Why Did Leica Provide Free On-Lens IR Filters?
The real question is, which of the differences (beside obviously signal/noise and resolution) cannot be leveled out or reversed in PP? willie_901, how and under which circumstances are the differences in CFA response noticeable after PP? Not trying to be snarky, I really want to know.
It can be impossible to level out or reverse caused by differences in the IR filter layer and CFA filter frequency responses.
The issue is the photon count for each R,G and B photo sites affected by differences in the IR and, or CFA frequency responses.
Consider a set of R, G, and B photosites located at the center of each sensor assembly. The final electrical charge density for each of these three photo-diodes will depend on the the sum of the filters' frequency responses.
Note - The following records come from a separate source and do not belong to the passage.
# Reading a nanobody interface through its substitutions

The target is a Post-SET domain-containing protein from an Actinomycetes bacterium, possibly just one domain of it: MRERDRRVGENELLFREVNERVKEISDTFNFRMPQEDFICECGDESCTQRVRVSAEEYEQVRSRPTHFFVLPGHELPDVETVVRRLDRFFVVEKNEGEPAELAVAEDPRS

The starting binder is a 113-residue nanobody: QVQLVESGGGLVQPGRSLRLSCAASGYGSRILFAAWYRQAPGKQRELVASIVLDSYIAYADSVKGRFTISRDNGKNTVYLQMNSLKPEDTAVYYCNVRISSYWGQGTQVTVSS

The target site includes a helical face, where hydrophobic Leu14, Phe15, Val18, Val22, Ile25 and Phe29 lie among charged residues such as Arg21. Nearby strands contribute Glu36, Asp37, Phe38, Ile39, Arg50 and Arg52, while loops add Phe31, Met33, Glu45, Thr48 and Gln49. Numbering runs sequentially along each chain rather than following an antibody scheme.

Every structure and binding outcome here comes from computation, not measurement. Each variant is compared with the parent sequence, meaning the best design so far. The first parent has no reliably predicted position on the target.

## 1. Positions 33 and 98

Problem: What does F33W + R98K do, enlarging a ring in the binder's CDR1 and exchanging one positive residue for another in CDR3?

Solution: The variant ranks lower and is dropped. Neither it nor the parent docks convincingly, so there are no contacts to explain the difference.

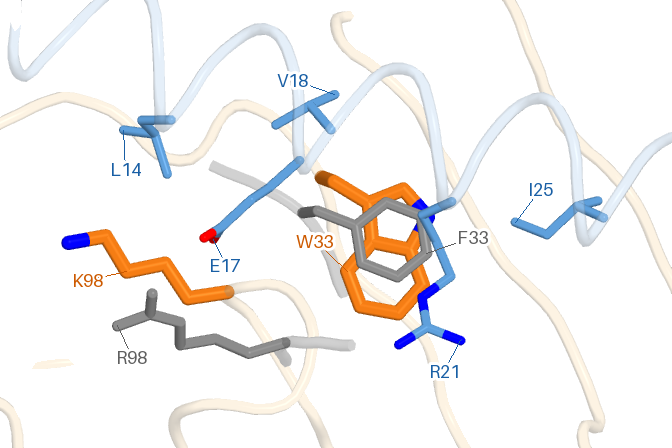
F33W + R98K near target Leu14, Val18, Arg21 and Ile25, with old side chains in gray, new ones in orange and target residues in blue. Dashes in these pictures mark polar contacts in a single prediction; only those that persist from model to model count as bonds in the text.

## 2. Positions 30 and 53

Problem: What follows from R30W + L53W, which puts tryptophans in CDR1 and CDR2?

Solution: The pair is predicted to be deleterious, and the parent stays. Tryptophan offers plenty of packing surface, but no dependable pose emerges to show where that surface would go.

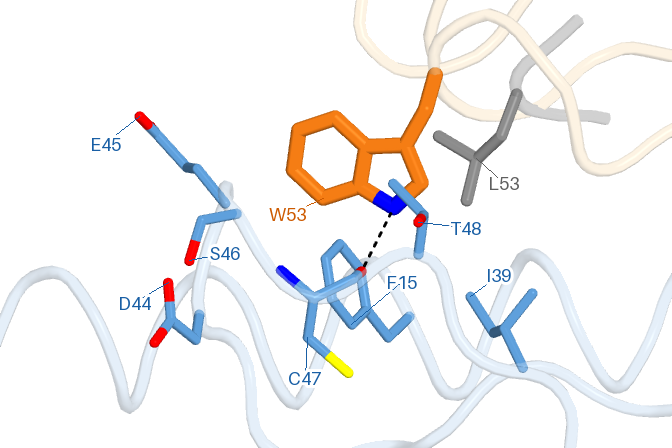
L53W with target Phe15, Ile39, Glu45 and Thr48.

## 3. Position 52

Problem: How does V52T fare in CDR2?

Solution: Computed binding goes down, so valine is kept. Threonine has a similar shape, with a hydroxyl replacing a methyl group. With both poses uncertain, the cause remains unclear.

If the green CFA has significant contributions from frequencies other than green, the photon count will be in error. It will be too high. Since the correct photon count is unknown, there is no way to compute a correction. For different scenes the errors will be different because each scene will have different levels of IR, R, G and B light at these three photosites.
This is why the only complete solution to the original M8 IR contamination problem was to to supply free on-lens IR filters. The true, but unknown, amount of IR signal contamination for a given phototsite could not be computed because the spatial distribution of IR light when the shutter was open was unknowable. So, a PS Action or in-camera firmware solution was not possible.
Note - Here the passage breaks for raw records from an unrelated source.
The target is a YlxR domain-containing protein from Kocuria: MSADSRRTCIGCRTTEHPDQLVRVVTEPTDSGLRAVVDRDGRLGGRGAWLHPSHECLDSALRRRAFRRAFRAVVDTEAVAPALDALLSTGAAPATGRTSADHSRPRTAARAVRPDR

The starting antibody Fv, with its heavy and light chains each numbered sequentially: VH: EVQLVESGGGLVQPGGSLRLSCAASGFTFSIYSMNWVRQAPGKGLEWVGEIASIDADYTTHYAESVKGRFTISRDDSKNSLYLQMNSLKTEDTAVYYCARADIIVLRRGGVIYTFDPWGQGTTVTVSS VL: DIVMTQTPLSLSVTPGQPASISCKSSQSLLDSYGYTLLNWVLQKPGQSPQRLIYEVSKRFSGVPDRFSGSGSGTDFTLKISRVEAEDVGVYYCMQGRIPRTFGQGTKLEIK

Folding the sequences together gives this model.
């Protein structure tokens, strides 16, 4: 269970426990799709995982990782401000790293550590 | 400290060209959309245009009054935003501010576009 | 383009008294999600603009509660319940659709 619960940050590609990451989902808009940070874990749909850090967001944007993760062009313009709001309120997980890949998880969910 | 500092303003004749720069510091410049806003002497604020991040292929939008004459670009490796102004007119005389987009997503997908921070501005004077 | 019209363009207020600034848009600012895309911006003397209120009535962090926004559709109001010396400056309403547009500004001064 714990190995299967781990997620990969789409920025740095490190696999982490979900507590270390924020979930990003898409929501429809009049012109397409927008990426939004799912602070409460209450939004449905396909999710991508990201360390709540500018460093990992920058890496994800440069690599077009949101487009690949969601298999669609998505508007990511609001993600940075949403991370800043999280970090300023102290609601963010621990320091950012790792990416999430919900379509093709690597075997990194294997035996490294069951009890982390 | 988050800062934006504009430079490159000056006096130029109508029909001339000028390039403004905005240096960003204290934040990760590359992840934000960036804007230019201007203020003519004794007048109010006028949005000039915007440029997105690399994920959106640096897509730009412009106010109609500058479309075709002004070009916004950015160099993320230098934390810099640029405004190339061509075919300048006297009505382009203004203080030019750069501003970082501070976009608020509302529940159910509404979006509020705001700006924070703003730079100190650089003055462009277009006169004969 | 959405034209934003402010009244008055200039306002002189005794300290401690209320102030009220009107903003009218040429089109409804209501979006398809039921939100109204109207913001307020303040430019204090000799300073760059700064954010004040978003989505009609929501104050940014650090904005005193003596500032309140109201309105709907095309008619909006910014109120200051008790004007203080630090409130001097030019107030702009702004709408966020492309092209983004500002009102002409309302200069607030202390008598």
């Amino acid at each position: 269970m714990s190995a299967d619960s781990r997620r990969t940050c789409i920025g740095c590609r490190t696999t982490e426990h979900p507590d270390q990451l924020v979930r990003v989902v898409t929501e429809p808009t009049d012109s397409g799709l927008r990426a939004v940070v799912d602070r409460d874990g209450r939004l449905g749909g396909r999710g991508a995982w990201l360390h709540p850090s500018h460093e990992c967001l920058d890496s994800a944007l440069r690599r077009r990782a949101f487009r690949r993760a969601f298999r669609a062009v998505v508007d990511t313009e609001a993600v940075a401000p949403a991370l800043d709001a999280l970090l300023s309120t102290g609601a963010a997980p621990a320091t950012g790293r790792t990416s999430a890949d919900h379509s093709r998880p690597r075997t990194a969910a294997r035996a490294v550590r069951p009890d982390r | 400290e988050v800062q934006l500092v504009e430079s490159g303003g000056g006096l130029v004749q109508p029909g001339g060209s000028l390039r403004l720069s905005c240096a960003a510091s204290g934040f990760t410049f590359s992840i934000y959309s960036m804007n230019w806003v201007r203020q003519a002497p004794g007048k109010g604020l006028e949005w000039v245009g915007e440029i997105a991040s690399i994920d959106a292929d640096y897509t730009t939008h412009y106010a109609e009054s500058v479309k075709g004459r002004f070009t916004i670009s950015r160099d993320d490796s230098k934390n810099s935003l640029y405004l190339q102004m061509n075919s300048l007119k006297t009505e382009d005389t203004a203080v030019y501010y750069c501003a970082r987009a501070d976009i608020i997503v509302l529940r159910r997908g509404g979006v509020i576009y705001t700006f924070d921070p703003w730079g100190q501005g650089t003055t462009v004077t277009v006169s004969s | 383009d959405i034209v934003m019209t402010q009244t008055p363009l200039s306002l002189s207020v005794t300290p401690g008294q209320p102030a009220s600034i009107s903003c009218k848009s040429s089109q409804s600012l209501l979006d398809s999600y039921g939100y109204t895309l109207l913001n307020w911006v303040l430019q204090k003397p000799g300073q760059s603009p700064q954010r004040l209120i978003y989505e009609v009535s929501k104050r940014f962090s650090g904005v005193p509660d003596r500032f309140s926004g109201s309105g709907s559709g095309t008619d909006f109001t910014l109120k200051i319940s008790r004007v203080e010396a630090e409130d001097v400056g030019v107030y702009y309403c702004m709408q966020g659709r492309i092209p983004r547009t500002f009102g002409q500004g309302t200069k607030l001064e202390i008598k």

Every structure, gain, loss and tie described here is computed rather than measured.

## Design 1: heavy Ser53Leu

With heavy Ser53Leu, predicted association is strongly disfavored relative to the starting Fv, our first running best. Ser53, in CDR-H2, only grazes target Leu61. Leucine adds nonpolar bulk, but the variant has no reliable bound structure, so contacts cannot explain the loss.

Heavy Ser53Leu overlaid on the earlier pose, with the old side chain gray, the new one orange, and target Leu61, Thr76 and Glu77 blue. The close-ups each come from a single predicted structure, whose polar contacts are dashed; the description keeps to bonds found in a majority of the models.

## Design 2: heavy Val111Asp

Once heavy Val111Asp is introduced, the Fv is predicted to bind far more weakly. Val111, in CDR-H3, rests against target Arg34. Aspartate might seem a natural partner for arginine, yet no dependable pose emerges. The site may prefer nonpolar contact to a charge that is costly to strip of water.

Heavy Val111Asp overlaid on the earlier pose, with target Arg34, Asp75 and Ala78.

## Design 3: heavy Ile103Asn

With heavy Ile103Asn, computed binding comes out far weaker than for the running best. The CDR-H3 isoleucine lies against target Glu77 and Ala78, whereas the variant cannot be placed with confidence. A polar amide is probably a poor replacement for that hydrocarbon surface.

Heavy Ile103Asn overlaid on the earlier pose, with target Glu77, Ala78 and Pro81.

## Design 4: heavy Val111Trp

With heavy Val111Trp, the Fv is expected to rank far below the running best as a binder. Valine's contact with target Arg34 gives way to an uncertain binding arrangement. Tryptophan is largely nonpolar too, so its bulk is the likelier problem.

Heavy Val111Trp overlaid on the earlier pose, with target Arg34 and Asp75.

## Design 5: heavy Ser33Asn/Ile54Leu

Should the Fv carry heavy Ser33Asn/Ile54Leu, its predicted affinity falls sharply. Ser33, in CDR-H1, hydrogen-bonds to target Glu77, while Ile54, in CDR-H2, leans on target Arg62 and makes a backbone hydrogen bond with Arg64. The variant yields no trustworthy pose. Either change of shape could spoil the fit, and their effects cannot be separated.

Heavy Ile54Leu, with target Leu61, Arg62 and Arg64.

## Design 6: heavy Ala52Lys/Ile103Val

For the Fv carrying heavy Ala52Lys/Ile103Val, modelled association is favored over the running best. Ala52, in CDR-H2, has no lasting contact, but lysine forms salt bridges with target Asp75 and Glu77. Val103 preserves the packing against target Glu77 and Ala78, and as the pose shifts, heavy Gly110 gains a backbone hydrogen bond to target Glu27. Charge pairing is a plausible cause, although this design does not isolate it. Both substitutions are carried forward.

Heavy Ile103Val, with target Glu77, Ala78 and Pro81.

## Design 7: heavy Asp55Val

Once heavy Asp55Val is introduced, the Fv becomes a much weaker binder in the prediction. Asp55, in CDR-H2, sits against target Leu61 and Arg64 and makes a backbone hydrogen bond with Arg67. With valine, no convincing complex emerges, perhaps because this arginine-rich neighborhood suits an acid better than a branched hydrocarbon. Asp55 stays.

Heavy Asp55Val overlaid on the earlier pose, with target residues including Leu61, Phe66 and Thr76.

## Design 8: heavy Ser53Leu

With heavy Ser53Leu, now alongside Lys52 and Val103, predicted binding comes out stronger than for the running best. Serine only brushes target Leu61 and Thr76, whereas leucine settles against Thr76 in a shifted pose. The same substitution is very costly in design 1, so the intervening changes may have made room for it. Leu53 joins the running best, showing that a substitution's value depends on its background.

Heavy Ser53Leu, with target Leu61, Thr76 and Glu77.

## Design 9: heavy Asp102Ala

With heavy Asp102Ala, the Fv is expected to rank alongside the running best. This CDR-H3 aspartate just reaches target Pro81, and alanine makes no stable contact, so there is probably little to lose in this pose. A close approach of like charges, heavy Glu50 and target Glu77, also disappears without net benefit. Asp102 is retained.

It is true the demosaicking algorithms are designed to account for known CFA contamination effects (the overlap of R, G and B frequencies). The goal is for the demosaicking mathematical model to map onto to the data in a one-to-one fashion. When you have to correct for two different sensor assemblies the problem is complex.[1] Part of what you pay for when you license third-party raw rendering software is the R&D effort required to compute a demosaicking model that maps onto your camera's raw data.
For in-camera JPGs the issue of leveling or reversing rendering differences is moot. Besides potential in-camera demosaicking modeling differences, the JPEG compression destroys most of the original data required to level or reverse the differences.
[1] Leica deserves credit for absorbing the R&D costs required for the matching the original and replacement M9 sensor assemblies. Even so, the problem was simpler because only the IR layer filter response was different and the frequency response differences were mall and well known.